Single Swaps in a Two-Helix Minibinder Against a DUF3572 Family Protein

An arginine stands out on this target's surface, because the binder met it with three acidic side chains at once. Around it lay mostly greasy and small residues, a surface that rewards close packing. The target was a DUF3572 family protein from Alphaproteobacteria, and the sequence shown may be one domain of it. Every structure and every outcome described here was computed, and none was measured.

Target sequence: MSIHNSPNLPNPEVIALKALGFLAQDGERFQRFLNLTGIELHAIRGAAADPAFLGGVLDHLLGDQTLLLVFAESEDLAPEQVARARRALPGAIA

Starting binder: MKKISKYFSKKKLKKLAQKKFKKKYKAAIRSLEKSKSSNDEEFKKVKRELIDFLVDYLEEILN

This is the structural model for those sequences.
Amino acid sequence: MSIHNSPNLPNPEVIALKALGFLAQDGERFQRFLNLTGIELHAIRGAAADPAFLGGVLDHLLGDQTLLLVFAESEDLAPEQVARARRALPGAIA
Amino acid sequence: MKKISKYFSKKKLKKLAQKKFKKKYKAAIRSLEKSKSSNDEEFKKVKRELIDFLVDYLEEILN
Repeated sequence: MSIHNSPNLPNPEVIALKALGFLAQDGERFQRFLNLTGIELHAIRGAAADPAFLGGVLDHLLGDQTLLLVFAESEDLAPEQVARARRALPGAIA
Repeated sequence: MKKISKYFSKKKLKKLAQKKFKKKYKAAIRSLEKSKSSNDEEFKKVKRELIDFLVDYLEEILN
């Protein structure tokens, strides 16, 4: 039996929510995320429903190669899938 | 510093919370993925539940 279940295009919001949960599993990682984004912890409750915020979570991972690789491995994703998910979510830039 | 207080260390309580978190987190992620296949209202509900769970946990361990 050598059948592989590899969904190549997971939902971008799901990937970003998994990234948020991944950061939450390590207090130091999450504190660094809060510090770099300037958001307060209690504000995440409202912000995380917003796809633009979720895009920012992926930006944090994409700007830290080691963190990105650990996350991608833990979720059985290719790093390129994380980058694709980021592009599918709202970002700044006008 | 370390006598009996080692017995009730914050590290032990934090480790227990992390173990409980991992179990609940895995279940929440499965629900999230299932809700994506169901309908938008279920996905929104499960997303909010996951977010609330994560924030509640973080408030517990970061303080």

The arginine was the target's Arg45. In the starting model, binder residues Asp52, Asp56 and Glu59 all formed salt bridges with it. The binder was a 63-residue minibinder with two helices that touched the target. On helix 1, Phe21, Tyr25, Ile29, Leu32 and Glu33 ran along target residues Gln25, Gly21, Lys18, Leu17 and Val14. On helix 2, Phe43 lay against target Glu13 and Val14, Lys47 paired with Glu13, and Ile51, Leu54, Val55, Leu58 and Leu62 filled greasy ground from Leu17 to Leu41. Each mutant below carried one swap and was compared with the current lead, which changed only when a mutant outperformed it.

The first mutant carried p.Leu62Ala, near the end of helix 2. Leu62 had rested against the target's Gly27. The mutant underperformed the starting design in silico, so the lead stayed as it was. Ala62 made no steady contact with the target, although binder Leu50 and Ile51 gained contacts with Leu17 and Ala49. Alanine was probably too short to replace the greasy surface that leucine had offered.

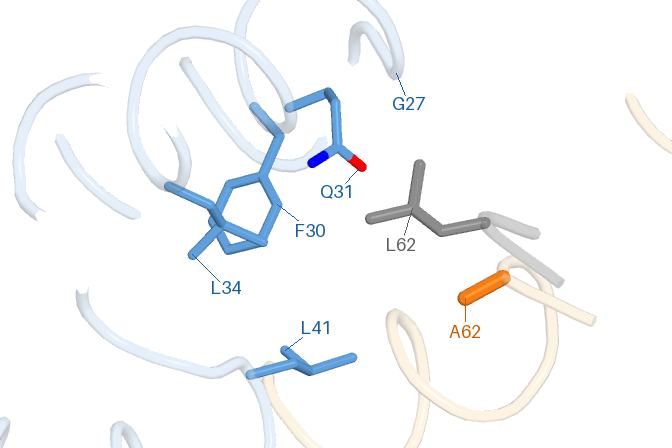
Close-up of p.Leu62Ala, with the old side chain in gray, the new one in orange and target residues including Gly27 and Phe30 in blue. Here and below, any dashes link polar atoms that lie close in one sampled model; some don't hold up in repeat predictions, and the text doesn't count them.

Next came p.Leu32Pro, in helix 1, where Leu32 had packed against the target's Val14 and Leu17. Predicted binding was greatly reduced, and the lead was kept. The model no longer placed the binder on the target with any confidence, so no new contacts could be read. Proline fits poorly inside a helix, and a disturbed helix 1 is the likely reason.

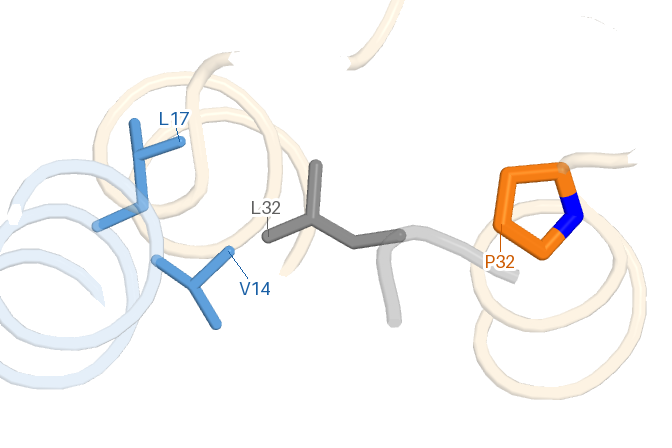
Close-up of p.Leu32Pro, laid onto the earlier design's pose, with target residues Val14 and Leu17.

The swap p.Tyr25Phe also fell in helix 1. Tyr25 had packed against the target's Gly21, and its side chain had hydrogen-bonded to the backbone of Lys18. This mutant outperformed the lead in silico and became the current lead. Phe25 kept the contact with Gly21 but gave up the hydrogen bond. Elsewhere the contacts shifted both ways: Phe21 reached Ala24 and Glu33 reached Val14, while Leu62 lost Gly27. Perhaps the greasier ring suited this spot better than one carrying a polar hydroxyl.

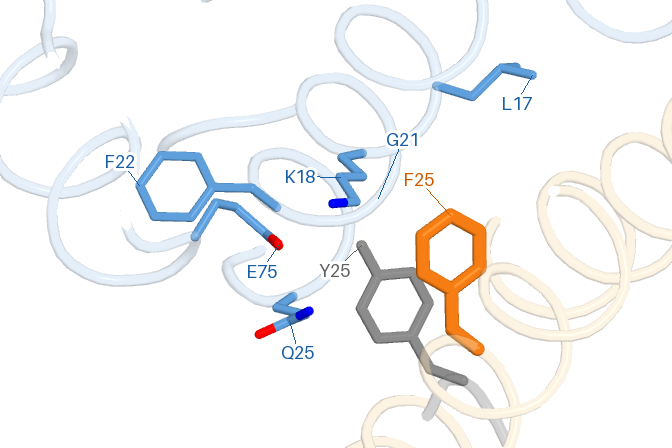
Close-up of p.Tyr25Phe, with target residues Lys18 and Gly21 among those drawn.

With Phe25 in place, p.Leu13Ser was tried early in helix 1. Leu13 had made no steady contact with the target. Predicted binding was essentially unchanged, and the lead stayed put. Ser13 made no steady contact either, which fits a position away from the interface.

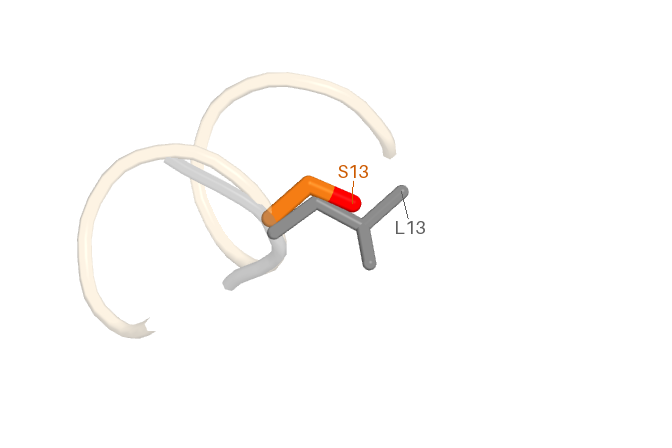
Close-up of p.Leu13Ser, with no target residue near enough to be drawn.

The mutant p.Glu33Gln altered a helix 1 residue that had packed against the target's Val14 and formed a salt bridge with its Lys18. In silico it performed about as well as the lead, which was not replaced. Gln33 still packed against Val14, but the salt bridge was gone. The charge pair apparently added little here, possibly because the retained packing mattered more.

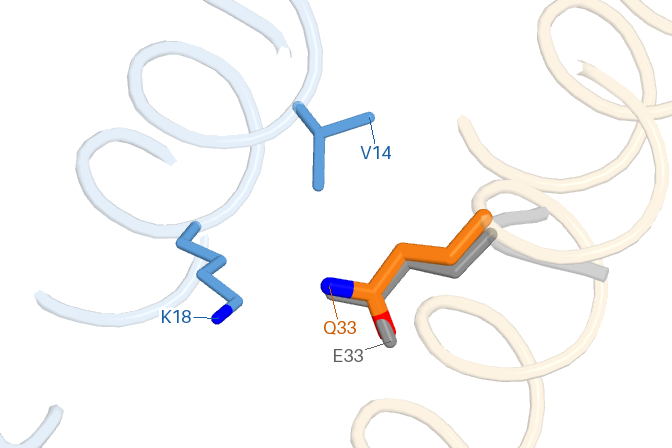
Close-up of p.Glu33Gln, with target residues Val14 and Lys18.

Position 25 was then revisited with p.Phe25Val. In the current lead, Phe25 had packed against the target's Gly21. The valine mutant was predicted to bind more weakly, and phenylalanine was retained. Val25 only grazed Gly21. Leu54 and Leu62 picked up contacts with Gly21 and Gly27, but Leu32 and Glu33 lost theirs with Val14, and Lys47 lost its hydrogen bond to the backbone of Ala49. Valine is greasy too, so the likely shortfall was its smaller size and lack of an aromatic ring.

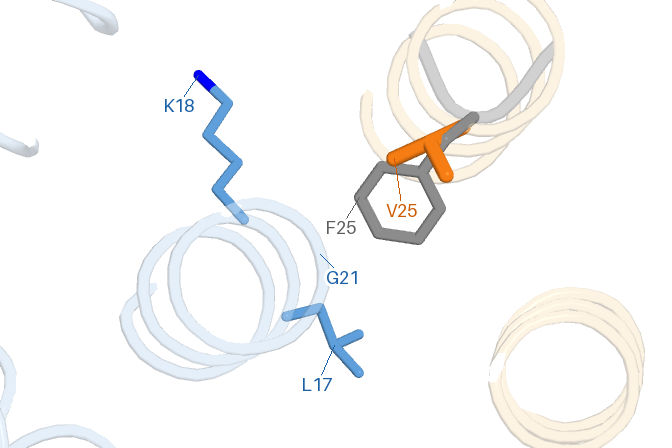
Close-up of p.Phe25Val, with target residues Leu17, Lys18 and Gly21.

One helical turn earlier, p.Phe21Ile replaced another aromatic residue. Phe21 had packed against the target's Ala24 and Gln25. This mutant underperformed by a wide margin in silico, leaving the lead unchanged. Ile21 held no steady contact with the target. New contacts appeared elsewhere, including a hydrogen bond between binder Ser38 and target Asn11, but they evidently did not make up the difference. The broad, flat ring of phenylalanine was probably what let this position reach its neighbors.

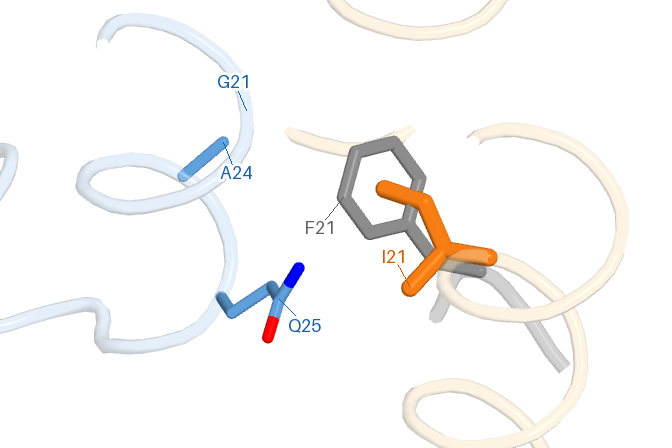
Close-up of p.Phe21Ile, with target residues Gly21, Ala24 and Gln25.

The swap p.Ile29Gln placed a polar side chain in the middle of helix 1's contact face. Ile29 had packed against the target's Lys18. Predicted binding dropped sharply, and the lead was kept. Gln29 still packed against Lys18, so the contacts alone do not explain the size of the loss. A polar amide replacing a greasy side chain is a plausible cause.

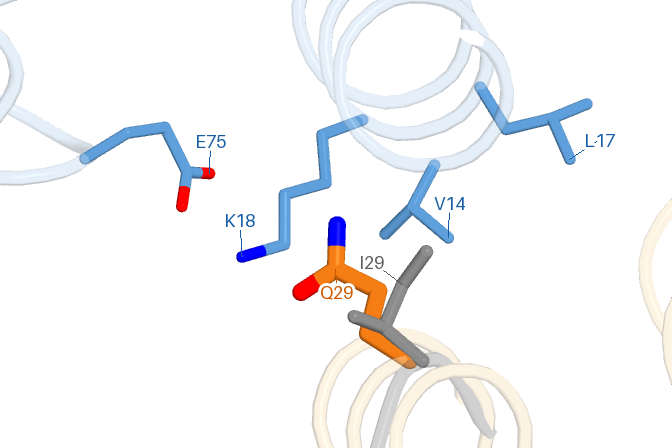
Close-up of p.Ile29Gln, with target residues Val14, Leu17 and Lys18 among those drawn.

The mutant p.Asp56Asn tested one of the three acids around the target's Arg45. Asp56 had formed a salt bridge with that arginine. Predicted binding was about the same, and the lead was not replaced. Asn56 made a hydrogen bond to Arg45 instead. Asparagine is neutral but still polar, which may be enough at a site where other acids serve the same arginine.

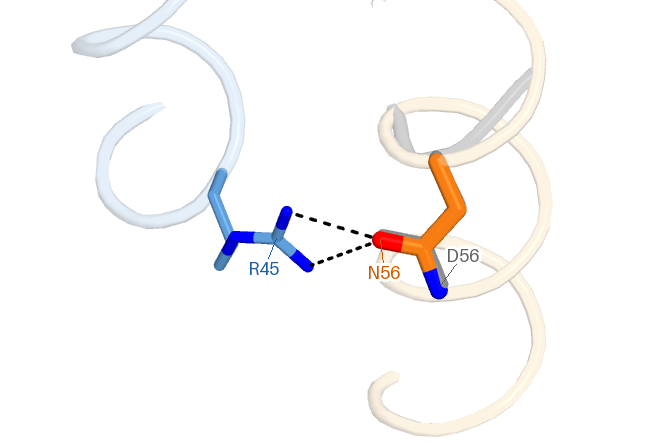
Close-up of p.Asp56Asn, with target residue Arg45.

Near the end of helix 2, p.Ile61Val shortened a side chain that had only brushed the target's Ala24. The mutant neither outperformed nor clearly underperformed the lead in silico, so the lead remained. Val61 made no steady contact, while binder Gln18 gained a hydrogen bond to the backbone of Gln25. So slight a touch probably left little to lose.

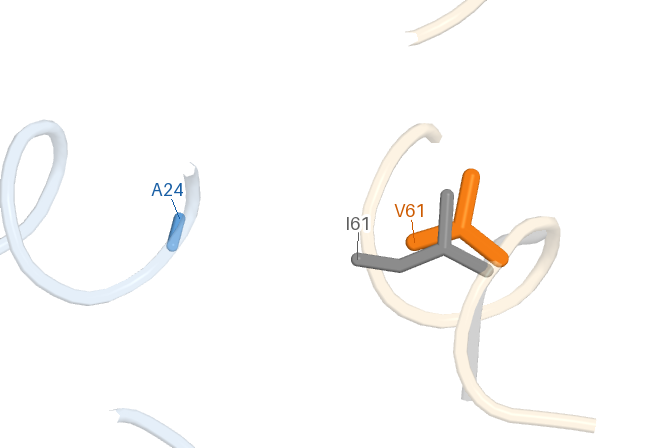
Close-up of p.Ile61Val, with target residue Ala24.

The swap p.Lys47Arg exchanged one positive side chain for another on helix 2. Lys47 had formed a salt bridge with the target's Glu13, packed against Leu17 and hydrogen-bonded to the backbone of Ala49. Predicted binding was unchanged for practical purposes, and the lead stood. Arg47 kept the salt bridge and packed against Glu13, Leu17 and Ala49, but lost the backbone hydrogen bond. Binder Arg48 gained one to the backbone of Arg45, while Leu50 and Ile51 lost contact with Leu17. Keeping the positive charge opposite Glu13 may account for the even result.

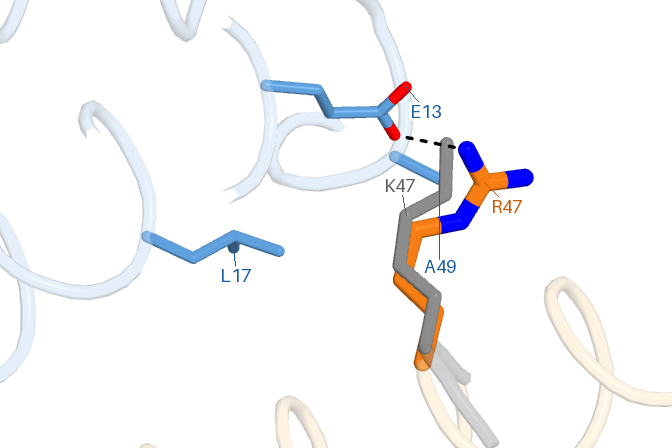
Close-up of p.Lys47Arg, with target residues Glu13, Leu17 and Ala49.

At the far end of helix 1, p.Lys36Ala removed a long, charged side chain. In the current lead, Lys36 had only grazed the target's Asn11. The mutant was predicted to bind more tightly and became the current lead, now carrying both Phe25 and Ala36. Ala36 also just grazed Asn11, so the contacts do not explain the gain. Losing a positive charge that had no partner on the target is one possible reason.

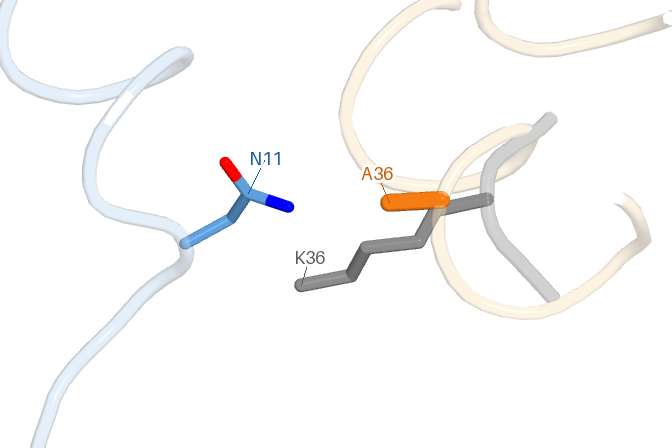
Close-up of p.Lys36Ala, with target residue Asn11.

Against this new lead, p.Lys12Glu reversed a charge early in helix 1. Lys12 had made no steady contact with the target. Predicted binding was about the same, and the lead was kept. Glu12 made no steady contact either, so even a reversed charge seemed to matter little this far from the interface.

▶ EXERCISE OBJECTIVE
List each line of the entries that holds the string "size".

▶ YOUR RESPONSE
Position 25 was then revisited with p.Phe25Val. In the current lead, Phe25 had packed against the target's Gly21. The valine mutant was predicted to bind more weakly, and phenylalanine was retained. Val25 only grazed Gly21. Leu54 and Leu62 picked up contacts with Gly21 and Gly27, but Leu32 and Glu33 lost theirs with Val14, and Lys47 lost its hydrogen bond to the backbone of Ala49. Valine is greasy too, so the likely shortfall was its smaller size and lack of an aromatic ring.
The swap p.Ile29Gln placed a polar side chain in the middle of helix 1's contact face. Ile29 had packed against the target's Lys18. Predicted binding dropped sharply, and the lead was kept. Gln29 still packed against Lys18, so the contacts alone do not explain the size of the loss. A polar amide replacing a greasy side chain is a plausible cause.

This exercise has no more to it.